**Task requirements:**
Look below for the line that contains "VH D52 regains" and the line that contains "## Trial 9: VH A57H and VL S30H", then restate both of them and every line in between, exactly. No picture goes in the copy.
----- The records -----
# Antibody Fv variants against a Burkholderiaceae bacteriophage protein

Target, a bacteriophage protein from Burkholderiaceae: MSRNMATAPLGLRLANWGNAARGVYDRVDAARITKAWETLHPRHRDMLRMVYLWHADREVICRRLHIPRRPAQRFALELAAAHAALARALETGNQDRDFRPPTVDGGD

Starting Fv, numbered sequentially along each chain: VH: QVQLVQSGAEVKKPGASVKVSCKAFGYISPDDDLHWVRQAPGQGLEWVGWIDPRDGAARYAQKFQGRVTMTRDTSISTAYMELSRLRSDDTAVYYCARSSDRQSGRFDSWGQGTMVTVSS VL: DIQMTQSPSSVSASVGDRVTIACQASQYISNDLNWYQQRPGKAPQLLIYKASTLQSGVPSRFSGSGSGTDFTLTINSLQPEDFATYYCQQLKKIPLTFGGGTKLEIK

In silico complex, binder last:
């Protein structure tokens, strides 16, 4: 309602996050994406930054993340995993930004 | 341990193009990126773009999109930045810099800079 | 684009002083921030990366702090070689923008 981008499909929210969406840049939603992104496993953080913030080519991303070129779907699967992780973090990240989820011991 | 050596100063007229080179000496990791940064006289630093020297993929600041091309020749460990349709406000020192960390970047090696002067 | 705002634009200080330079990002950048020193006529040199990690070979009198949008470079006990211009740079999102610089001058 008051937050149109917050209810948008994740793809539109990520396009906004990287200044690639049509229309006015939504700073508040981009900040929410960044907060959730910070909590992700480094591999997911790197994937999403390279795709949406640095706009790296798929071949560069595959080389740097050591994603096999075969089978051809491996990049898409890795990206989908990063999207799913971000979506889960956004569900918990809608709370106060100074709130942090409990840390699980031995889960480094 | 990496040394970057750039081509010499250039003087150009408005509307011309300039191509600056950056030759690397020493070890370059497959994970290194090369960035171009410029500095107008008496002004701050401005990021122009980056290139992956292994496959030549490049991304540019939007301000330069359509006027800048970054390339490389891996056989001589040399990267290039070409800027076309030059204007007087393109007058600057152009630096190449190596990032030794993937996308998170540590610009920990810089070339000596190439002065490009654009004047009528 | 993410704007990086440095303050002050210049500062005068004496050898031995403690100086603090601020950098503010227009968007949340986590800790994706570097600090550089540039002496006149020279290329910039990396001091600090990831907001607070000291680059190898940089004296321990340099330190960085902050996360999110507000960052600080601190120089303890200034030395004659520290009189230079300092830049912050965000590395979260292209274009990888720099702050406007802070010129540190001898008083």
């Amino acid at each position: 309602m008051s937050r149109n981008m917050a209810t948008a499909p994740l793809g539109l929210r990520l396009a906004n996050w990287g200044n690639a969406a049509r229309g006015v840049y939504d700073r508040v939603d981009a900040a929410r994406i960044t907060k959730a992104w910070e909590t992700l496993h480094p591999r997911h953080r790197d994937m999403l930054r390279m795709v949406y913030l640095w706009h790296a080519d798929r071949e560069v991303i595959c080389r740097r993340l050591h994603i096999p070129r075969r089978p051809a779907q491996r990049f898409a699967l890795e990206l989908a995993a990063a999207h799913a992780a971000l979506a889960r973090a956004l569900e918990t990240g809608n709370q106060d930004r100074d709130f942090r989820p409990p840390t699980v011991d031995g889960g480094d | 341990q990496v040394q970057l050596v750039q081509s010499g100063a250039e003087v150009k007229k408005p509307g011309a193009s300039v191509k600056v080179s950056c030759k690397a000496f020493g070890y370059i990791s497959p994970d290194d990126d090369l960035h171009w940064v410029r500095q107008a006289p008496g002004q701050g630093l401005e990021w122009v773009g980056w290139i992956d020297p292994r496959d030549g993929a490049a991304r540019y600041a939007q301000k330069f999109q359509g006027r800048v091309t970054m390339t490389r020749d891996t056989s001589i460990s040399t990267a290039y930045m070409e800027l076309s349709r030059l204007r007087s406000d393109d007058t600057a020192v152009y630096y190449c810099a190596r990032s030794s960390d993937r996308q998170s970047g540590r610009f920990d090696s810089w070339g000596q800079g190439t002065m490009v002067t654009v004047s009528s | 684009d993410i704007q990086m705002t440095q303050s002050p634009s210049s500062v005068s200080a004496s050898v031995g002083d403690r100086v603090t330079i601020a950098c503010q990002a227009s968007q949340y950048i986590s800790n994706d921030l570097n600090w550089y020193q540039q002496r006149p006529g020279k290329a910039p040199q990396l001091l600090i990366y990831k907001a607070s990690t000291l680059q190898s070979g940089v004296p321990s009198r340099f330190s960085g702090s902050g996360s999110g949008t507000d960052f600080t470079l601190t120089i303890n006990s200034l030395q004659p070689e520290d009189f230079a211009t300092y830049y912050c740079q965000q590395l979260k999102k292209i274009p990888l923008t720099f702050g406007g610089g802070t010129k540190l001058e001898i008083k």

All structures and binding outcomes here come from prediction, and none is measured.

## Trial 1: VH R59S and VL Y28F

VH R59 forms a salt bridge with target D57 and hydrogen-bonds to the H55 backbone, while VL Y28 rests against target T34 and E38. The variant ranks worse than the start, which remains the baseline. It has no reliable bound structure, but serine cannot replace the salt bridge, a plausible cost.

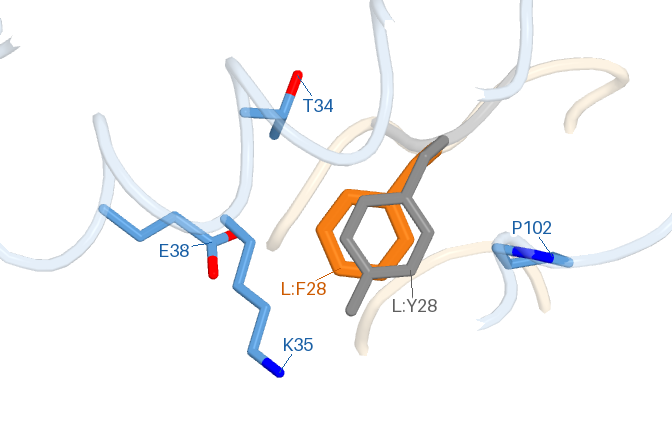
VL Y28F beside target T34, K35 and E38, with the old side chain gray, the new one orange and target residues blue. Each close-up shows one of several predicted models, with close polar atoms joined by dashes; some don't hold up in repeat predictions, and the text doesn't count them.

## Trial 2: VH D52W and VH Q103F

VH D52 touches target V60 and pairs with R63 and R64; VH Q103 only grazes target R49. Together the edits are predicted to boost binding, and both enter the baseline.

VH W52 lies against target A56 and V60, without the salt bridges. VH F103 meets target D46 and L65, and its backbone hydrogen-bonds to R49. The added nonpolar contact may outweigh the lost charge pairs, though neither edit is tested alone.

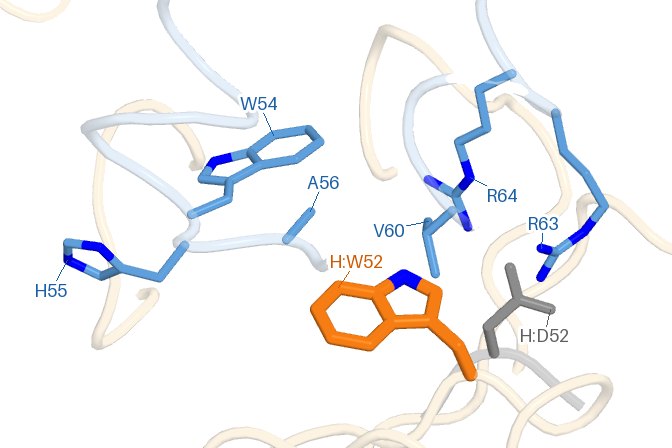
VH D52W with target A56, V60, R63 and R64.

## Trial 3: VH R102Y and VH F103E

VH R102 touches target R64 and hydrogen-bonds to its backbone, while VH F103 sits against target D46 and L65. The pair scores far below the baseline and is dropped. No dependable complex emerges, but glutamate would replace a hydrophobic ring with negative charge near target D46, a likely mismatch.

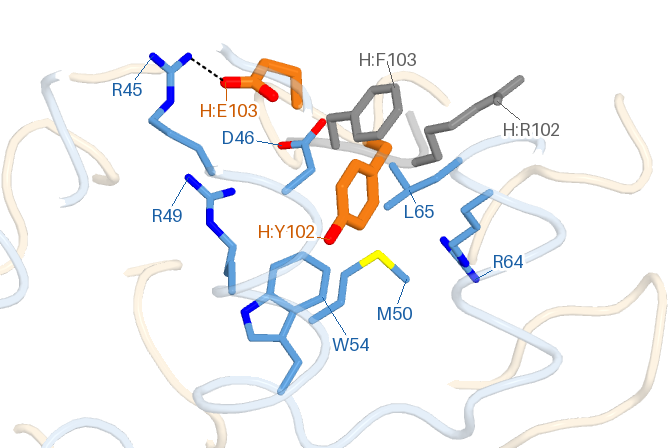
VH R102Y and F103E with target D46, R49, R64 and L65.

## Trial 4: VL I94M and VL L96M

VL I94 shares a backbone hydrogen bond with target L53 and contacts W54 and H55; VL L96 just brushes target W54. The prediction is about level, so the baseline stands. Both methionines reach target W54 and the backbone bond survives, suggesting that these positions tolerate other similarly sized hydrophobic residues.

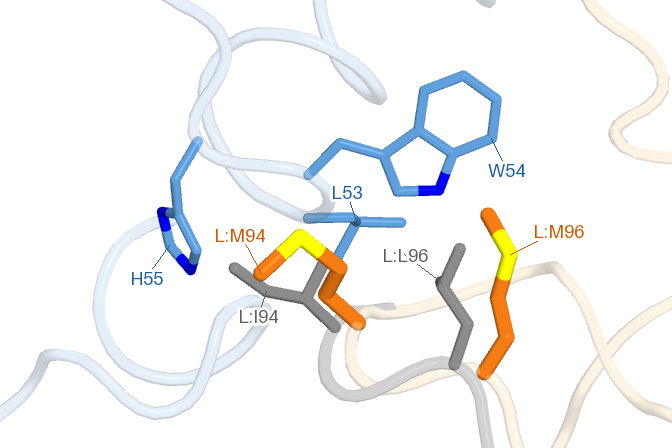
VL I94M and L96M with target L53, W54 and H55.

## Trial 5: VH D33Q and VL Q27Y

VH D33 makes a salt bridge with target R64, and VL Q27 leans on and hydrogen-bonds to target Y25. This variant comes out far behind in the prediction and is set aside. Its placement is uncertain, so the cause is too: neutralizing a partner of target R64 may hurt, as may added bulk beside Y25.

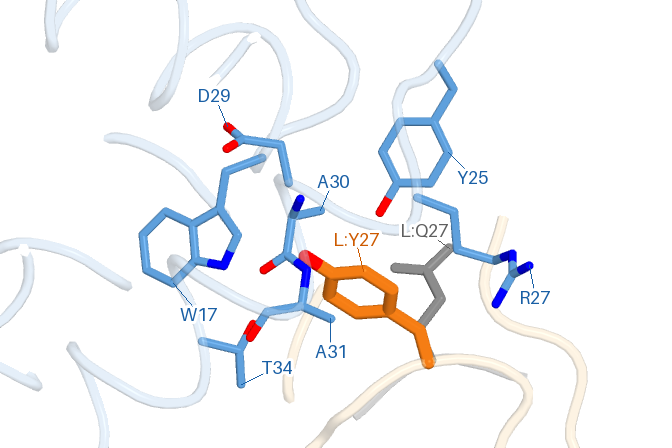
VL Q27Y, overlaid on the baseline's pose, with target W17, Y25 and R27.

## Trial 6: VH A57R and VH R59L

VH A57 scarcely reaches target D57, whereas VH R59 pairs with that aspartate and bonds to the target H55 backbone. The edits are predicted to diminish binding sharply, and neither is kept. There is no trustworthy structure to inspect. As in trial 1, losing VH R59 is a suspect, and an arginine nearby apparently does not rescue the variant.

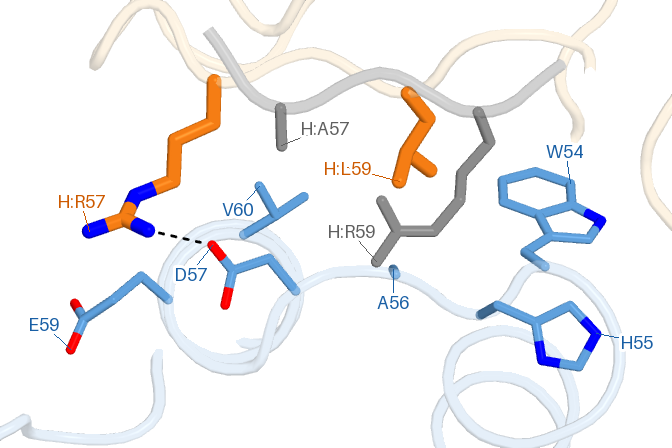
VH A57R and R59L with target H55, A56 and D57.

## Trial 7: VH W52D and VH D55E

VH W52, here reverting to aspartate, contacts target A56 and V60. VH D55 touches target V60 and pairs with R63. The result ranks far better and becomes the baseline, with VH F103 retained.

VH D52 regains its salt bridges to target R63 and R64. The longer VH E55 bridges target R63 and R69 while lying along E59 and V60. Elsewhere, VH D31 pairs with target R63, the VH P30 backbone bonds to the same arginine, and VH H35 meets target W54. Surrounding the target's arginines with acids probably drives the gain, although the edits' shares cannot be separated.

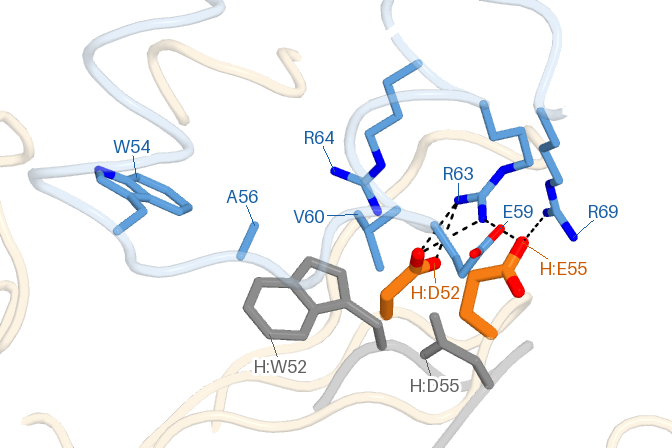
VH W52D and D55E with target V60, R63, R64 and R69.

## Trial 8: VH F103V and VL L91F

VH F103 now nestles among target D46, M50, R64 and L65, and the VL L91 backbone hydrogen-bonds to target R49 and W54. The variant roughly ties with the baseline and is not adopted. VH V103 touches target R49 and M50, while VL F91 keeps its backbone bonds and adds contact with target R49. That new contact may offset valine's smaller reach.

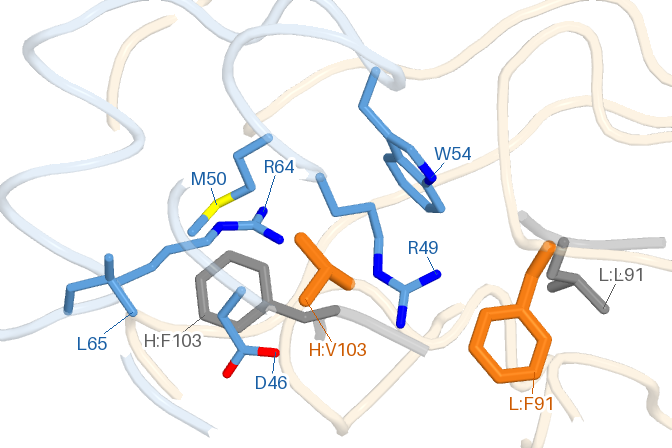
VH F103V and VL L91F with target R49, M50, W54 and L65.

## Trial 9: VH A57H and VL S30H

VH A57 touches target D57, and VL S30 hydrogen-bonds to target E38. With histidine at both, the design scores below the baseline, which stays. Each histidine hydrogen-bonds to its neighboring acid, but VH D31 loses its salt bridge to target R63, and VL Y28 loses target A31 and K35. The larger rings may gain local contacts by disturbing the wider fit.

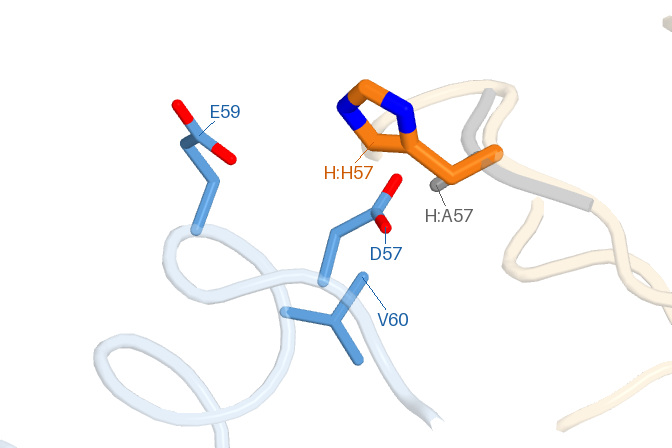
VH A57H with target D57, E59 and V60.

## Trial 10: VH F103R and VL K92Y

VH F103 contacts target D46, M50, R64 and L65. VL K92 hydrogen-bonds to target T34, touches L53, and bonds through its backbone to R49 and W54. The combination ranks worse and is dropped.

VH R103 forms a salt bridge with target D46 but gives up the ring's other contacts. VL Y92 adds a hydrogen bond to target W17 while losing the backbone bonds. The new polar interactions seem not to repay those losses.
-----
**Task response:**
VH D52 regains its salt bridges to target R63 and R64. The longer VH E55 bridges target R63 and R69 while lying along E59 and V60. Elsewhere, VH D31 pairs with target R63, the VH P30 backbone bonds to the same arginine, and VH H35 meets target W54. Surrounding the target's arginines with acids probably drives the gain, although the edits' shares cannot be separated.

VH W52D and D55E with target V60, R63, R64 and R69.

## Trial 8: VH F103V and VL L91F

VH F103 now nestles among target D46, M50, R64 and L65, and the VL L91 backbone hydrogen-bonds to target R49 and W54. The variant roughly ties with the baseline and is not adopted. VH V103 touches target R49 and M50, while VL F91 keeps its backbone bonds and adds contact with target R49. That new contact may offset valine's smaller reach.

VH F103V and VL L91F with target R49, M50, W54 and L65.

## Trial 9: VH A57H and VL S30H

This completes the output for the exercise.